For two vectors each of several million points, your `c` vector would need to be larger than 1 terabyte. There aren’t any CUDA GPUs currently with that much memory. So you’d have to do something a bit unusual like managed memory with oversubscription, if your system has that much memory.

Regarding the code, you don’t do a “2-dimensional” grid stride loop the way you have written. That pattern you have will only “stride” down the “diagonal” of the output space. To create a 2D grid-stride loop, will require 2 loops, or else some very involved indexing.

In fact what I exactly wanted to do is this:

``````for(int i=0;i<nbA;i++)
{
for(int j=0;j<nbB;j++)
{
k=j+i*nbA;
if (vecA[i]==vecB[j])
c[k]=1;
else
c[k]=0;
}
}
``````

And you are right for the numbers of points in each vectors I have to reduce them.

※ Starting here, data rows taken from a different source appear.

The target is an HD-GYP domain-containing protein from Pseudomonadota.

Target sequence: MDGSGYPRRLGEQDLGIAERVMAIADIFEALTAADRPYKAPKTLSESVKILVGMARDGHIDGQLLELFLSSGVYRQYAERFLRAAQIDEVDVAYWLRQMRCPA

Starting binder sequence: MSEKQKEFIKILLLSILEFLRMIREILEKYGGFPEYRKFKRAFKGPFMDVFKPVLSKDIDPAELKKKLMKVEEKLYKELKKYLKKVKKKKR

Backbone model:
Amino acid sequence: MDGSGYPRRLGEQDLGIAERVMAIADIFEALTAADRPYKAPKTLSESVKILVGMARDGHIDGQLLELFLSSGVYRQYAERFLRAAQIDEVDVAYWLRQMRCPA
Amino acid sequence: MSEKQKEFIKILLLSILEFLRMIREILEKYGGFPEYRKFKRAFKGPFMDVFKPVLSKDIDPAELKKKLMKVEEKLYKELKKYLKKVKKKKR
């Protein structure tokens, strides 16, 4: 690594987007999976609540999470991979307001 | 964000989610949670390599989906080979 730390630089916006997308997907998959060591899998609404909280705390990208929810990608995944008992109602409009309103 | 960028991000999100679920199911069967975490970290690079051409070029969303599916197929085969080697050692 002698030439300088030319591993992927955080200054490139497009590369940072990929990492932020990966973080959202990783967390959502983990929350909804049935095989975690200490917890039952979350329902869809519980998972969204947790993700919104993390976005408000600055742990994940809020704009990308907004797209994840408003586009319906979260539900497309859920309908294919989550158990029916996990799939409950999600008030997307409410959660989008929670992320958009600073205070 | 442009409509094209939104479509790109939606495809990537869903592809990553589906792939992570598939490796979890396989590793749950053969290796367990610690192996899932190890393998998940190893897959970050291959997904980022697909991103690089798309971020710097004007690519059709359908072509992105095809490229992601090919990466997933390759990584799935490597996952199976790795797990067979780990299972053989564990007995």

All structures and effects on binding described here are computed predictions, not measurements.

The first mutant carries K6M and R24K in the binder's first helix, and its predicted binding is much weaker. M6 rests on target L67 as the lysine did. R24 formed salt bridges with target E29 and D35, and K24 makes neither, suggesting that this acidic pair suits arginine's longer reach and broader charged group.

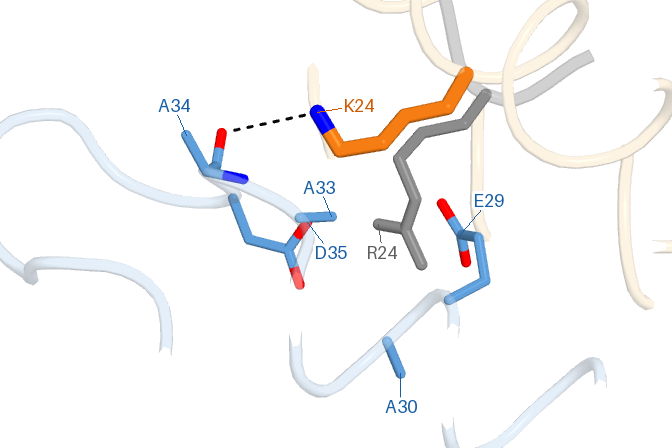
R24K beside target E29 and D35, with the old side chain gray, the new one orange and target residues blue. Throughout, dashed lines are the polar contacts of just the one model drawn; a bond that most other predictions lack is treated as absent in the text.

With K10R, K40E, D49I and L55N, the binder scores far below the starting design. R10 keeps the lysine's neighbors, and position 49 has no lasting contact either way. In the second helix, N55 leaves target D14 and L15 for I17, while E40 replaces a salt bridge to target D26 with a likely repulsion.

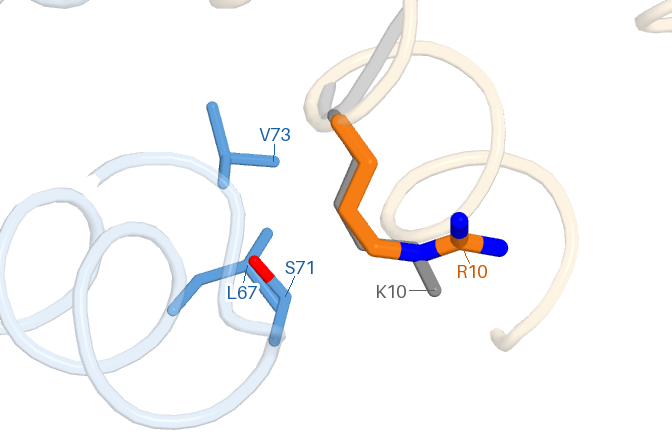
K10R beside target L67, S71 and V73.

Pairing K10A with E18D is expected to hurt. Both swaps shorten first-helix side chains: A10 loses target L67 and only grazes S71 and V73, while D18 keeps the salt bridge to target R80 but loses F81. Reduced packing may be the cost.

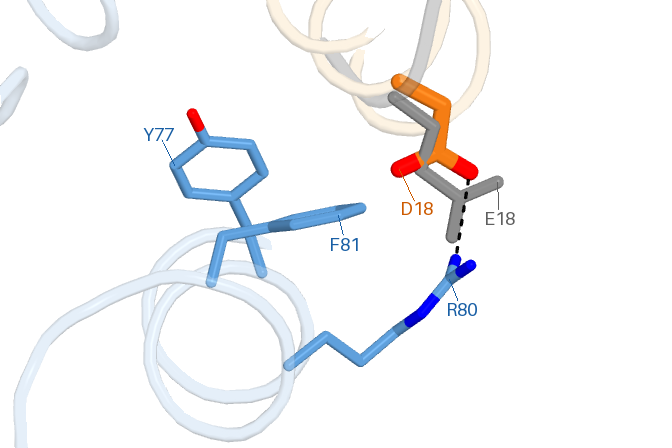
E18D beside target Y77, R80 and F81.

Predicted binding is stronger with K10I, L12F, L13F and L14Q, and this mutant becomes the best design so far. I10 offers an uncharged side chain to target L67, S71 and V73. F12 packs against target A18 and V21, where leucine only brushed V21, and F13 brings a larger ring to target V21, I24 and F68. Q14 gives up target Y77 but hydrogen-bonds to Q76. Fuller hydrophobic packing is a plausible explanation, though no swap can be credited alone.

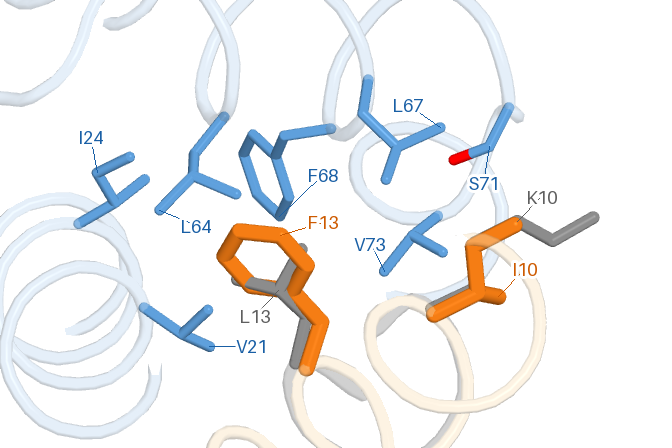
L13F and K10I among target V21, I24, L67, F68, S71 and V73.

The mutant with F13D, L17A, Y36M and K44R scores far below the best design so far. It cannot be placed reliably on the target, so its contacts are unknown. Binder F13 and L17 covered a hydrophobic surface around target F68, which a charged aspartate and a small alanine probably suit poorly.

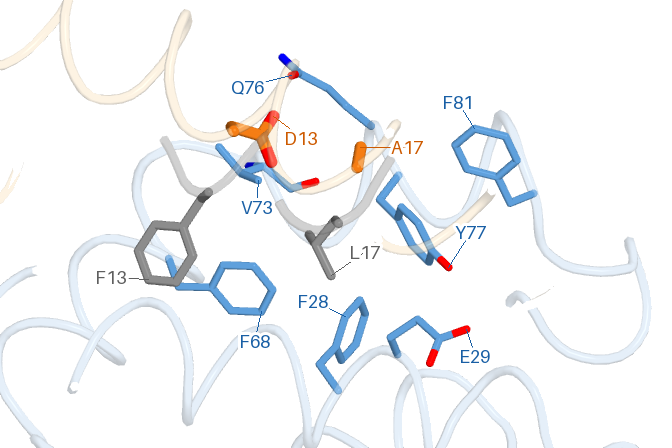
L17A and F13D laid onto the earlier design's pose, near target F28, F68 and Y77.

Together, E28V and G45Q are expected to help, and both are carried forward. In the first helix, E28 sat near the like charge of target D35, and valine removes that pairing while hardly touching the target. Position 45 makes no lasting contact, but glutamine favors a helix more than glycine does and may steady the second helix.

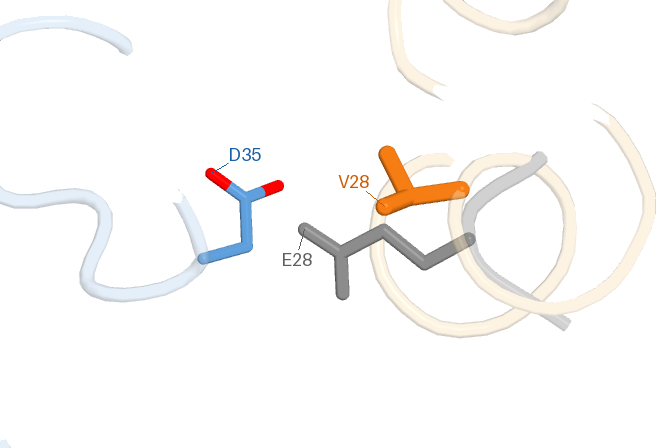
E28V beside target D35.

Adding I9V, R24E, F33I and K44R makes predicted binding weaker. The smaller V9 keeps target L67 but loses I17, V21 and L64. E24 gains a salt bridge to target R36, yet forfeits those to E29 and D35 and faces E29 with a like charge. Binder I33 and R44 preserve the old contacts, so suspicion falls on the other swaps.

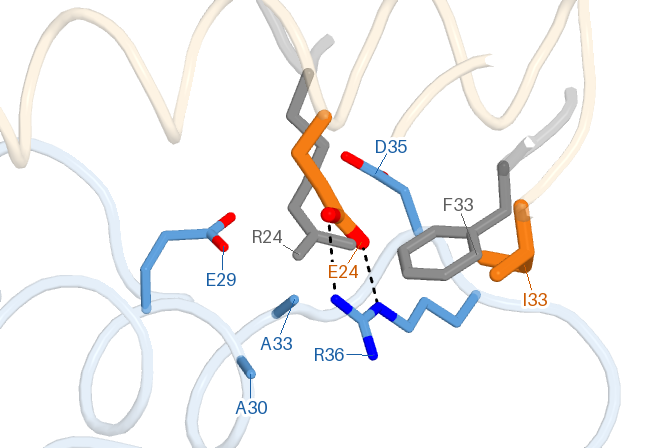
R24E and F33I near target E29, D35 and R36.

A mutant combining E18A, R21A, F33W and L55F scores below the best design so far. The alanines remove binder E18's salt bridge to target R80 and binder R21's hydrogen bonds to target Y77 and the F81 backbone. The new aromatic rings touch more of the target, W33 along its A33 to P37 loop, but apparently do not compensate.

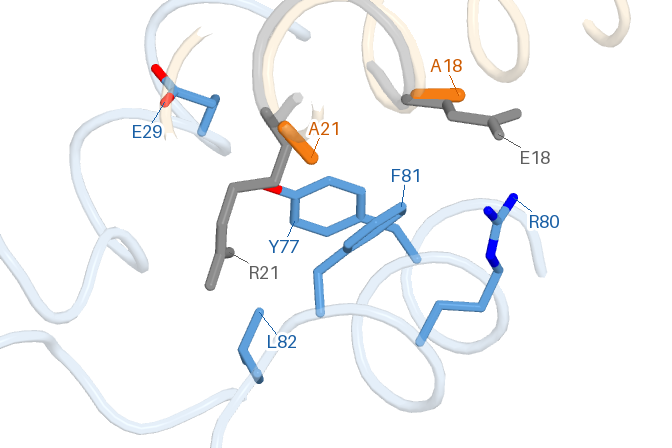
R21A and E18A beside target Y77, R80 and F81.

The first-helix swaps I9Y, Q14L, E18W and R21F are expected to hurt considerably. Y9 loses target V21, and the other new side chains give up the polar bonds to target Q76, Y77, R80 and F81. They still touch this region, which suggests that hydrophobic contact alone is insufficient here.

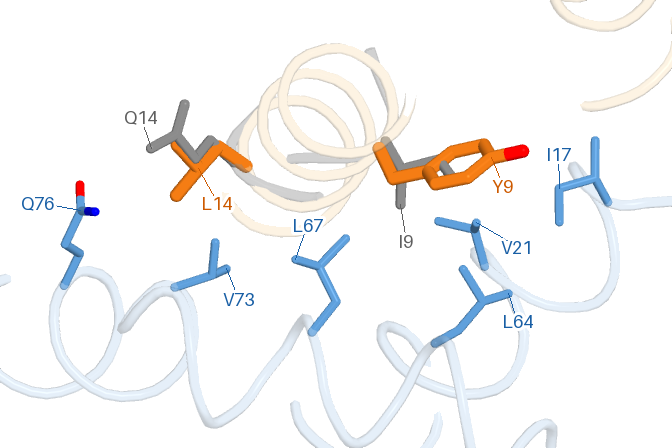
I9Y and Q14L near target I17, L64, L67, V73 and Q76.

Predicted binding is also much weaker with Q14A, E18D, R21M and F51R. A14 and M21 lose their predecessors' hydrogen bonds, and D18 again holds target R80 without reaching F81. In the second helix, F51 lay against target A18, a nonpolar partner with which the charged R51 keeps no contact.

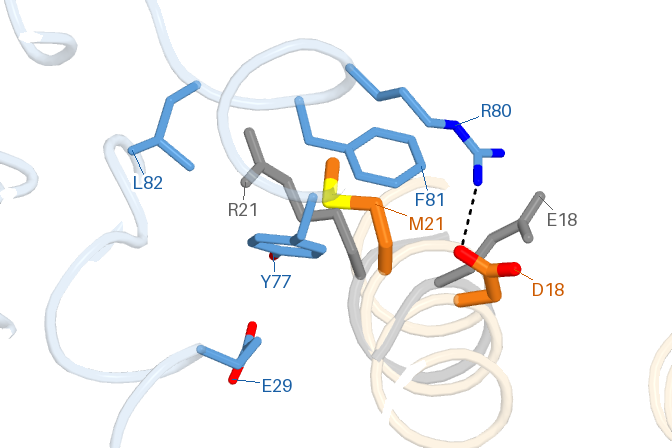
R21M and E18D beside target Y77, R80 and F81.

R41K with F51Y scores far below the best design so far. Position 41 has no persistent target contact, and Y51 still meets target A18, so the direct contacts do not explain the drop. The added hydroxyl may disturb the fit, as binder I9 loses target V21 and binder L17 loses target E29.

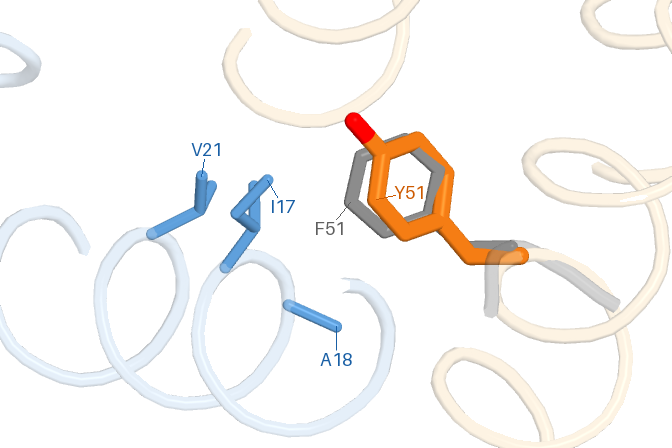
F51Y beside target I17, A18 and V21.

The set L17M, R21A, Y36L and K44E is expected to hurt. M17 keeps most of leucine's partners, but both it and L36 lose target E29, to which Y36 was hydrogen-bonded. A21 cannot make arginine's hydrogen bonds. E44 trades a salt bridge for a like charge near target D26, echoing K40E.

Do you see how you have two loops there? You will want two loops for the grid-stride loop method, also.

``````__global__ void compKernel(unsigned char *c, const int *lona, const int *lata, const int *lonb, const int *latb, int nbA, int nbB)
{
for (int j = threadIdx.y + blockIdx.y*blockDim.y; j < nbB; j+=gridDim.y*blockDim.y)
for (int i = threadIdx.x + blockIdx.x*blockDim.x; i < nbA; i+=gridDim.x*blockDim.x){
int k = i + j * nbA;
if (lona[i] == lonb[j] && lata[i] == latb[j])
c[k] = 1;
else
c[k] = 0;
}
}
``````

When I make that change to your code, instead of output like this:

``````A=0 B=0
``````

I get output like this:

``````A=0 B=0 A=14 B=6
``````

This is the good result.
Thanks a lot

I am wondering if there may be a more efficient approach.

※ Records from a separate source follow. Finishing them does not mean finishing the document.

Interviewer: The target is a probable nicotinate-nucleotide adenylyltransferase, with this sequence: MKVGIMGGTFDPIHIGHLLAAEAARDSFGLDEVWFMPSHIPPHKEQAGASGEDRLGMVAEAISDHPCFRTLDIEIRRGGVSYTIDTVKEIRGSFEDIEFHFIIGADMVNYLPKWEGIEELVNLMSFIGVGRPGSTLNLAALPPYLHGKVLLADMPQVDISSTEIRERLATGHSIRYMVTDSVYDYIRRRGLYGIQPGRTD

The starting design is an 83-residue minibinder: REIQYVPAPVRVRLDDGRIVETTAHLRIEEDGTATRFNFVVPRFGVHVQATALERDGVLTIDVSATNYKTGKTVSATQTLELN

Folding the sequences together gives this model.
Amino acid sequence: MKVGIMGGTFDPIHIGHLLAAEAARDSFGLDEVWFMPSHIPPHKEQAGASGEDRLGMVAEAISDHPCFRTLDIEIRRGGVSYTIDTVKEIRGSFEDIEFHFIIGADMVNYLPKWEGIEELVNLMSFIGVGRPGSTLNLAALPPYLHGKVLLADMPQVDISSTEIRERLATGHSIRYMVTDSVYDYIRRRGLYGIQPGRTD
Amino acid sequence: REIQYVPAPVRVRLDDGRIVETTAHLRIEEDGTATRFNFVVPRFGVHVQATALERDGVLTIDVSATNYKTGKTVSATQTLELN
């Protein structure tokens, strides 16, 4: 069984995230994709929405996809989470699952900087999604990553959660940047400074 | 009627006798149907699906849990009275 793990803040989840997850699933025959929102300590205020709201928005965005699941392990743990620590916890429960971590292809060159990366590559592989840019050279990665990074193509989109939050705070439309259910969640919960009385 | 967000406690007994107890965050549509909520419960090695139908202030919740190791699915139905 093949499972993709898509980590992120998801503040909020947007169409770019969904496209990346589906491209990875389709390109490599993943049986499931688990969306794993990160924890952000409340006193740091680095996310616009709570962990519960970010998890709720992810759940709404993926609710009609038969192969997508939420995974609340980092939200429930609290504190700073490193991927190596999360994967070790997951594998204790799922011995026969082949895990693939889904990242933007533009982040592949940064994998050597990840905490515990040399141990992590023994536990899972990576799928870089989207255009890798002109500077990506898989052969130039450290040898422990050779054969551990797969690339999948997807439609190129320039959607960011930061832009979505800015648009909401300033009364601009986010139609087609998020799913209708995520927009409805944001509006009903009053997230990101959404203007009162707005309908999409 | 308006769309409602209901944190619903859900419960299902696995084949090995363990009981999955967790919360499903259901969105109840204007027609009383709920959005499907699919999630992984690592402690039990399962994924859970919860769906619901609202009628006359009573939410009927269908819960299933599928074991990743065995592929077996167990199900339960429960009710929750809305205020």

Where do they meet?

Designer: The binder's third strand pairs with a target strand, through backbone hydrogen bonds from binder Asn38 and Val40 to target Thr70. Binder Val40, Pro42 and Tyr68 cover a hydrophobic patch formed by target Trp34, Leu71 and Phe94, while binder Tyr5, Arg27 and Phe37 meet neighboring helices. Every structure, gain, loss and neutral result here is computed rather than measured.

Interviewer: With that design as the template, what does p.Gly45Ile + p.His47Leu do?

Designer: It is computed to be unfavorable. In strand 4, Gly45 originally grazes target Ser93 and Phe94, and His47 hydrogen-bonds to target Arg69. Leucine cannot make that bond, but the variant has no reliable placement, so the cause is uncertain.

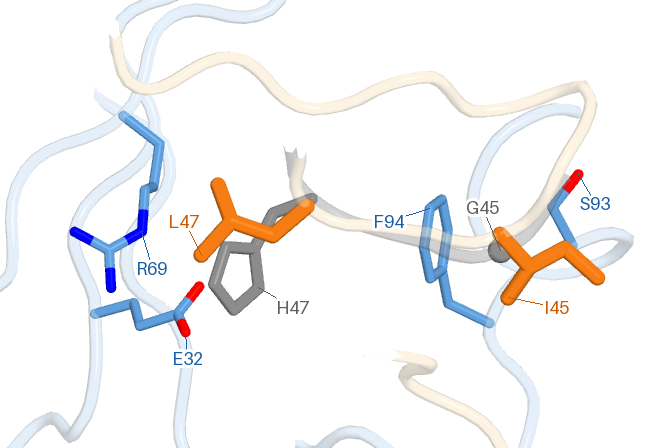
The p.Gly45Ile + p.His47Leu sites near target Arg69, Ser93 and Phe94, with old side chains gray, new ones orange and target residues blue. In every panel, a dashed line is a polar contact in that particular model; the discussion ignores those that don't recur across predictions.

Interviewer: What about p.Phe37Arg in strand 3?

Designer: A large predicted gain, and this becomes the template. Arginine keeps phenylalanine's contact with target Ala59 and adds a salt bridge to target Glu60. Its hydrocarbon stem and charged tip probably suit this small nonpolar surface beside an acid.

what about sorting the vectors along e.g the x dimension (maybe not physically rearranging the vectors - but rather creating a vector of indices in the rearranged order). Then you only have to compare vector elements with identical x coordinates.

Alternatively building a quadtree of coordinates (or maybe using some other space partitioning method), and then doing comparisons within the leaf nodes only.

This could even use the hardware raytracing cores of CUDA, if you leverage e.g. the optiX library for it.

Christian

If the “density” of matches is low, I would want to first make sure that only the latitude (or only the longitude) is being compared if there is no match there. The compiler may have already discovered that, but I would want to confirm that in some fashion.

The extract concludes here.